Наконец она высказалась, но это не приносит ему облегчения.
– И что? Я не могу подвезти тебя на велосипеде?
– Я с тобой... на одном велосипеде?
– Без велосипеда ты не сможешь собрать ни гроша для Основного фонда. Я только буду возить тебя, понимаешь?
– А-а... – колеблется Иоанна, – я буду заходить в дома собирать пожертвования, а ты будешь меня ждать снаружи с велосипедом?
Не это он имел в виду. Полагал, что она будет говорить от имени Основного фонда, не так, как они собирали другие пожертвования вместе, когда он говорил, ибо был более убедителен, произносил короткие речи, по делу, и это приносило результат. Ее объяснения обычно очень длинны, архаичны и романтичны, не принимаются людьми. Но на этот раз, хотя и ясно, что она все испортит, он предлагает ей говорить? Ее агрессивность, к собственному его удивлению, заставило его не возражать.
– Хорошо, ты будешь заходить в дома, а я буду тебя ждать снаружи.
Только у велосипеда к нему немного возвращается уверенность и смелость:
– Но теперь сиди тихо, не двигайся все время в стороны.

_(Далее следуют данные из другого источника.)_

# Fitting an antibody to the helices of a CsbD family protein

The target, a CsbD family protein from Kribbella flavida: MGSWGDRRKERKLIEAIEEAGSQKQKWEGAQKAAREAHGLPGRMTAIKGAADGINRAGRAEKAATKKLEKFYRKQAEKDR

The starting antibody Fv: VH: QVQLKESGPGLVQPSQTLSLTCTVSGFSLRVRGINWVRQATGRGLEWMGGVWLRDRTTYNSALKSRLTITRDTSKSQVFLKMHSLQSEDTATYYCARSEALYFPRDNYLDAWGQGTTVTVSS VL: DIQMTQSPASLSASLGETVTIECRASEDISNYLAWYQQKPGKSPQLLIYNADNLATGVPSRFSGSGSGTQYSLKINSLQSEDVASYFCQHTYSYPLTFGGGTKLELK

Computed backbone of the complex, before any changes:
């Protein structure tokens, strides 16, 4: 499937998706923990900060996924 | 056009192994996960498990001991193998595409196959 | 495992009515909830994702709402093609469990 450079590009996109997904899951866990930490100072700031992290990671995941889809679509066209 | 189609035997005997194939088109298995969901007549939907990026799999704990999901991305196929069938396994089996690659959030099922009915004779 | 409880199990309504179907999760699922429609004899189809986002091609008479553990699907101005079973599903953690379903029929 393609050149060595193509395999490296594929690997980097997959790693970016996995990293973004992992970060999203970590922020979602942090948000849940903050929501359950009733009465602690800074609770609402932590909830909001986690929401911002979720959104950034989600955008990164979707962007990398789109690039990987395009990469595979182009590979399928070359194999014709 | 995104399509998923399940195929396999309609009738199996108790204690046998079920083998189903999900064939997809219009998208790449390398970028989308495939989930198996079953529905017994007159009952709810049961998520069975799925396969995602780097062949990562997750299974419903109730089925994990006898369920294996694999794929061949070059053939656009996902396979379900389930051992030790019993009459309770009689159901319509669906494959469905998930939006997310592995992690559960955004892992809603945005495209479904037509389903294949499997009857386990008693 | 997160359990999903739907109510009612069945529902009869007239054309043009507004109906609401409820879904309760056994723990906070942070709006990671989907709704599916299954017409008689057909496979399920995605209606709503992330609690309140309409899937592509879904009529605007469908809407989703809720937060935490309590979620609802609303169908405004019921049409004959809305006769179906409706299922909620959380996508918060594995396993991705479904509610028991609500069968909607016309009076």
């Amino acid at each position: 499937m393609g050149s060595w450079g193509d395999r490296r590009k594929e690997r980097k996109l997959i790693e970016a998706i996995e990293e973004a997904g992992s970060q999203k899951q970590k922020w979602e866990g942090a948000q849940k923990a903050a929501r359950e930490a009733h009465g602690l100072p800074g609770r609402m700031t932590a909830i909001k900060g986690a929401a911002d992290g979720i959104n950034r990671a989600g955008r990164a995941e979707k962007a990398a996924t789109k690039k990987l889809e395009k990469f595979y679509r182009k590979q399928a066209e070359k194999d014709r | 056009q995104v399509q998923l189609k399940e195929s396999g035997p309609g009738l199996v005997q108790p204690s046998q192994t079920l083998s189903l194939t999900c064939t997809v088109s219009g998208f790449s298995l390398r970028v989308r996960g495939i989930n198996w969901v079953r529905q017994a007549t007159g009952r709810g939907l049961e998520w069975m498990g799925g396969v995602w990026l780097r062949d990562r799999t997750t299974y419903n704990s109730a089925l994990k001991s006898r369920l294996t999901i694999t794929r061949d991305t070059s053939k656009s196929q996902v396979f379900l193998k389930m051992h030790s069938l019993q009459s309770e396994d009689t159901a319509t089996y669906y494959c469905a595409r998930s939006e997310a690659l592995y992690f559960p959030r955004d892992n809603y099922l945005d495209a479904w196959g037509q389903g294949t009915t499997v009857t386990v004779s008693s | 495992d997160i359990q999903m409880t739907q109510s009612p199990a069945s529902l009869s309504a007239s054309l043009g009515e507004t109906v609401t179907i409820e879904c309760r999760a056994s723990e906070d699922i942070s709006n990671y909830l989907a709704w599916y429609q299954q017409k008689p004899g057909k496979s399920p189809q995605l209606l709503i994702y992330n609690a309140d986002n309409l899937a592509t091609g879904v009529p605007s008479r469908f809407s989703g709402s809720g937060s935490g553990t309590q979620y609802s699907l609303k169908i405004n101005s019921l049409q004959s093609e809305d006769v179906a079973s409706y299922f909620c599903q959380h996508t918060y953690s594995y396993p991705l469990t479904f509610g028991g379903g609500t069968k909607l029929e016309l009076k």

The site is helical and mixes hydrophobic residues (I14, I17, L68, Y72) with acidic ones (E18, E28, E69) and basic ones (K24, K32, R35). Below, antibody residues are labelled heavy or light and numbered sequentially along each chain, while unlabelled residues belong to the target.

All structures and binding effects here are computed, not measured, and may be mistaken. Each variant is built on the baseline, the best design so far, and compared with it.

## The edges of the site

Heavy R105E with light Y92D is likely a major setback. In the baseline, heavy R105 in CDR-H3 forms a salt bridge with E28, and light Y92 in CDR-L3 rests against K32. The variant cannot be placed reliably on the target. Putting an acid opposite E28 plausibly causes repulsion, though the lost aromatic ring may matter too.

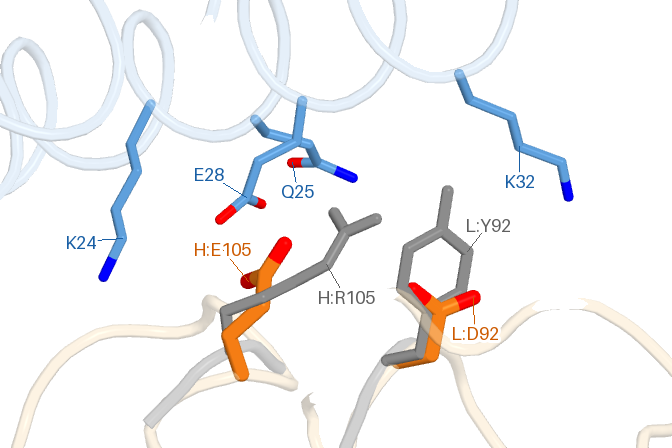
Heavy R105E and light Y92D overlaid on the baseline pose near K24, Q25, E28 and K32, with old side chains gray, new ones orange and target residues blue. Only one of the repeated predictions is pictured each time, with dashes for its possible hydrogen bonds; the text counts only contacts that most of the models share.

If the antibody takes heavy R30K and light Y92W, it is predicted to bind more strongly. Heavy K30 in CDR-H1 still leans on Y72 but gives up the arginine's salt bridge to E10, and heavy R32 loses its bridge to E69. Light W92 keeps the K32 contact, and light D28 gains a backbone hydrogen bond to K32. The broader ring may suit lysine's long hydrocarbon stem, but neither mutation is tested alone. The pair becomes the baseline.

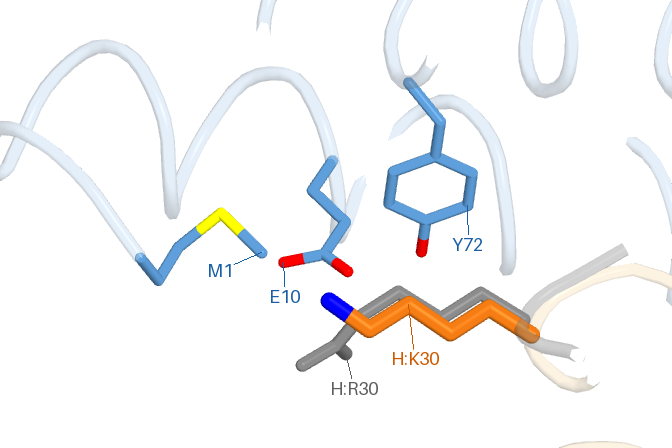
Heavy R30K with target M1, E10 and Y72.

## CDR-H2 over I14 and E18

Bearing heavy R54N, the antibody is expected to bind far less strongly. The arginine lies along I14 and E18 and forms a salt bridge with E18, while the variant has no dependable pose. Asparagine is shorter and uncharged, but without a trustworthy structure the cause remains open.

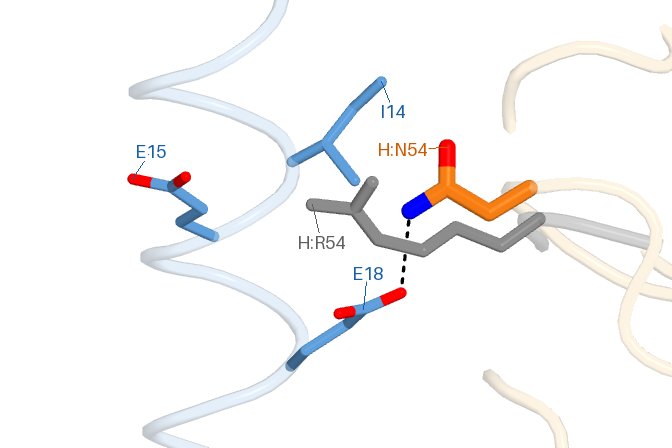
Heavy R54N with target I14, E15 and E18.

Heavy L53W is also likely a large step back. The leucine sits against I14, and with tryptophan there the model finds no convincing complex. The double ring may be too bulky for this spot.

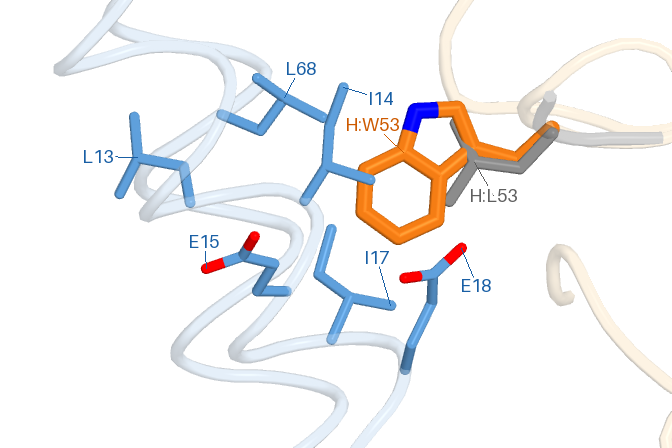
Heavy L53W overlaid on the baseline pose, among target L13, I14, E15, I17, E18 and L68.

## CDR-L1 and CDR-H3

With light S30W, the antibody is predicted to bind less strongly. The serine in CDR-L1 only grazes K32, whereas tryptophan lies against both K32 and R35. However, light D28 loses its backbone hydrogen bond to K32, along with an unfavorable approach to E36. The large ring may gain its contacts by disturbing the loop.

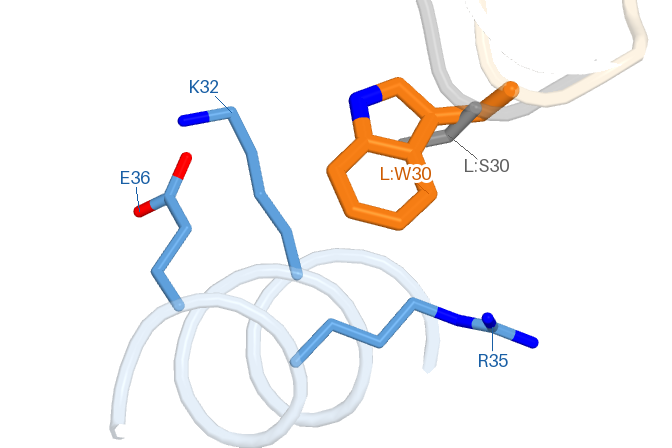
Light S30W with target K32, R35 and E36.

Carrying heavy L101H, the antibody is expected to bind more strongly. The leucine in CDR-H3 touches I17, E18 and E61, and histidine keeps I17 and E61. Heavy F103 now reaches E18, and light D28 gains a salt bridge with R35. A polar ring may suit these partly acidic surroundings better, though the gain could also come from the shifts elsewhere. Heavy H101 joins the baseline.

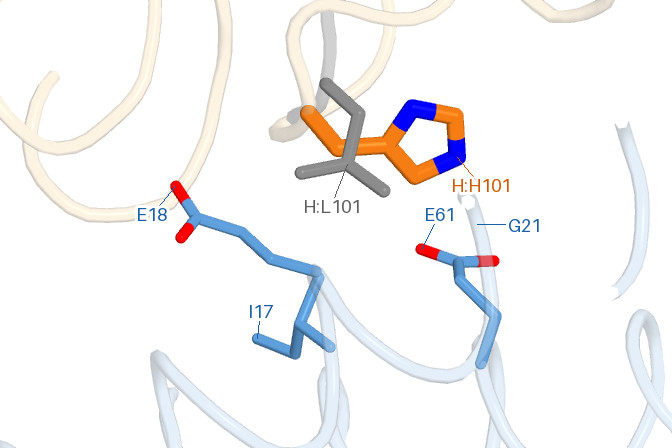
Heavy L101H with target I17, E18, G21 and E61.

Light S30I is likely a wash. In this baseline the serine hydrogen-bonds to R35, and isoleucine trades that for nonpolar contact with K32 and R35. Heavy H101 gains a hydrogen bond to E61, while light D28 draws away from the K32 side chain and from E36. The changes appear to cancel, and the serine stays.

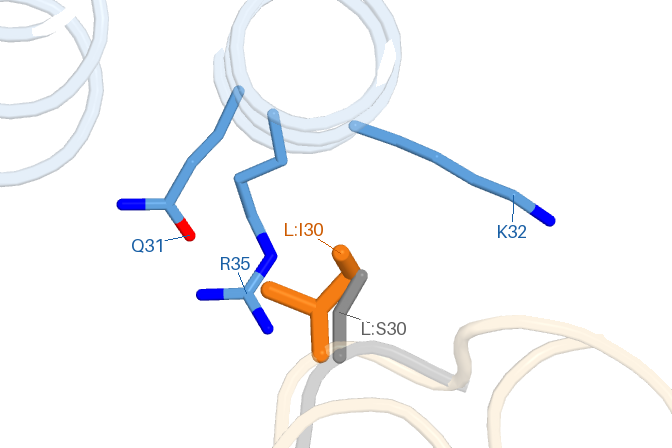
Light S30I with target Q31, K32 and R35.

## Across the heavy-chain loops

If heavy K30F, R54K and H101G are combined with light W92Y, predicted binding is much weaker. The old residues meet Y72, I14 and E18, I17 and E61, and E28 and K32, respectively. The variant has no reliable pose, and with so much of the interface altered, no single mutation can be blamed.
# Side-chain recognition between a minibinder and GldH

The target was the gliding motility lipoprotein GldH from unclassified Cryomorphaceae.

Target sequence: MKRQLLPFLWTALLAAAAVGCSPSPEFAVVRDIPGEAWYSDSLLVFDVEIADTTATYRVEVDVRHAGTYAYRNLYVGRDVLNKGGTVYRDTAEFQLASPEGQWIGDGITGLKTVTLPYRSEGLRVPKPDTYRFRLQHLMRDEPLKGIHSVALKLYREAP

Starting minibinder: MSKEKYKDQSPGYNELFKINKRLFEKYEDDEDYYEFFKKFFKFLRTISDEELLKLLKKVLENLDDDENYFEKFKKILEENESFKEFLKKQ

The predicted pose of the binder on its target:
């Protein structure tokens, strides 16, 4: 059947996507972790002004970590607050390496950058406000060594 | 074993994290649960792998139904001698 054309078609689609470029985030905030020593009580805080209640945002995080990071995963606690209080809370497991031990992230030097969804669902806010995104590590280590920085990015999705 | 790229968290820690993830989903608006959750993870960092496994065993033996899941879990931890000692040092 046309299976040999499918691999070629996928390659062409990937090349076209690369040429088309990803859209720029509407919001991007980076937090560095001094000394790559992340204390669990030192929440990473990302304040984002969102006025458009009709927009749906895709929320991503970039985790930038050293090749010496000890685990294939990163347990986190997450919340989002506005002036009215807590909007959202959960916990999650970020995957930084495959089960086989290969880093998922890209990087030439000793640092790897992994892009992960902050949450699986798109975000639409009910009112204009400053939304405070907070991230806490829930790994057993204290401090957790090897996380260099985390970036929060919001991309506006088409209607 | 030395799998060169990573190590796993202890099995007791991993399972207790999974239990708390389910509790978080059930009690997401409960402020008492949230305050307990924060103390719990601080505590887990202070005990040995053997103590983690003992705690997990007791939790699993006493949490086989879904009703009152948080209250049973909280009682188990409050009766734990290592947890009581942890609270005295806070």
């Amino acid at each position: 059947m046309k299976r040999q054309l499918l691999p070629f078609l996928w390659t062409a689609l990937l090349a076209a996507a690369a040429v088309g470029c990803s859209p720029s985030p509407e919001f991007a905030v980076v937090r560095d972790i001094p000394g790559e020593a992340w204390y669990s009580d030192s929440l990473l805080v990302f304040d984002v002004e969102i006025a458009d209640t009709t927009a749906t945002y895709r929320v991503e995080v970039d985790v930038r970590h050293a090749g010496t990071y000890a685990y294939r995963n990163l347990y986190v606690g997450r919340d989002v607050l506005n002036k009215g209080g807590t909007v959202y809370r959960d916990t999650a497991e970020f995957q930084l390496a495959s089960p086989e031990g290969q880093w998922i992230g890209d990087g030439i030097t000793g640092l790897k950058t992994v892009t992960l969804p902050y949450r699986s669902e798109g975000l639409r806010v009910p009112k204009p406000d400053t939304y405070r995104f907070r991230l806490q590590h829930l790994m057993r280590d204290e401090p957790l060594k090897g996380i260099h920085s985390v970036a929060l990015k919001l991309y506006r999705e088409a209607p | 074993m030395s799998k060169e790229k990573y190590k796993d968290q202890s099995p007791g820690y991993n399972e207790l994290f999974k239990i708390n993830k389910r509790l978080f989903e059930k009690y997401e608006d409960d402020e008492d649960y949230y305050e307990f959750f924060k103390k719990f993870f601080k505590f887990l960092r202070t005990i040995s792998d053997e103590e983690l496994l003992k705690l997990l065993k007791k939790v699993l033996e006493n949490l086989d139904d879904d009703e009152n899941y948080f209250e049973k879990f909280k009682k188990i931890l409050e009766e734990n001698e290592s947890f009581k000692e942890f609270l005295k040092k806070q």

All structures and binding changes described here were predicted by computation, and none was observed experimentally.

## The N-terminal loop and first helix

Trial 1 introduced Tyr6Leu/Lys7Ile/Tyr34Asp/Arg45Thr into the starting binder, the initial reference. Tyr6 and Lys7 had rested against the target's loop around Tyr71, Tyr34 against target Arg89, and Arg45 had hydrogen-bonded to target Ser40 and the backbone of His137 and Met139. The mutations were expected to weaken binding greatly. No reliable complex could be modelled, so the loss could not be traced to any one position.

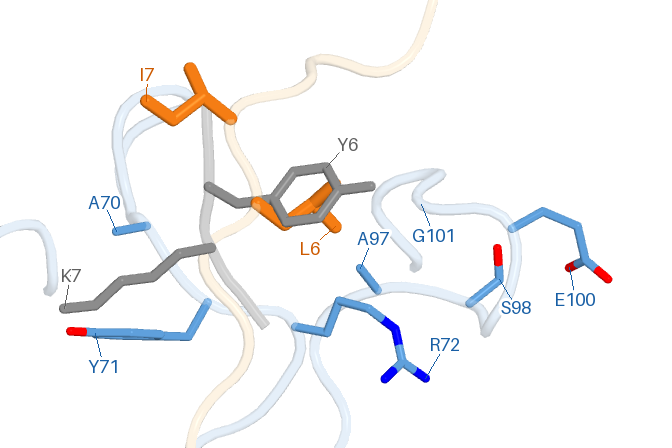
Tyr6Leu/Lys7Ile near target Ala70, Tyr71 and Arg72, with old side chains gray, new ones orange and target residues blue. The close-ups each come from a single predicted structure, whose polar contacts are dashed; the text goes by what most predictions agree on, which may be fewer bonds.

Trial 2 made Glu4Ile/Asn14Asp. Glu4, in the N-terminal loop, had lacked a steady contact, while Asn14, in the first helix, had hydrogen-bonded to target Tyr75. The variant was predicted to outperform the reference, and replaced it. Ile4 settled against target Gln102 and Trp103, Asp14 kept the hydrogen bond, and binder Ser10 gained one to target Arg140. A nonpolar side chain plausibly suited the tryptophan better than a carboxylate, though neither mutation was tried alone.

Какой-то миг она размышляла – сказать ему или нет. Но теперь она ему не скажет. Он же коммунист. – С разочарованием на лице она влезает на велосипед. Двигается из стороны в сторону, Саул сердито дышит, велосипед петляет, вот-вот упадет.
Улицы, площади, мосты, светофоры, полицейские, снег. Много домов и мало люда.
Шоссе открыто перед этой парой на велосипеде. Огромные плакаты на стенах, поздравляющие с Рождеством, внезапно потеряли смысл и ничего не возвещают. Светофоры мигают белой пустыне, кайзерам и полководцам из камня и бронзы. Покрытые снегом, стоят они на мостах и площадях и протягивают Саулу и Иоанне кто жезл власти, кто поднятую в приветствии руку, кто обнаженную саблю, или вздымают навстречу им копыта своих коней.
– Это здесь. Первый наш адрес.
Узкая тихая улица. Старые дома, построенные в период власти кайзера Вильгельма Первого, прозванный народом солдатским королем, ибо любил видеть город, выстроенным по линейке улиц, как на параде. Смутный запах стоит в коридоре дома. Абсолютная тишина. Тяжелые дубовые двери скрадывают любой звук в домах. На всех стенах следы бывшей роскоши, облупившейся и отстающей от камня, – давняя память о прошлой жизни, более счастливой и почтенной, чем теперь.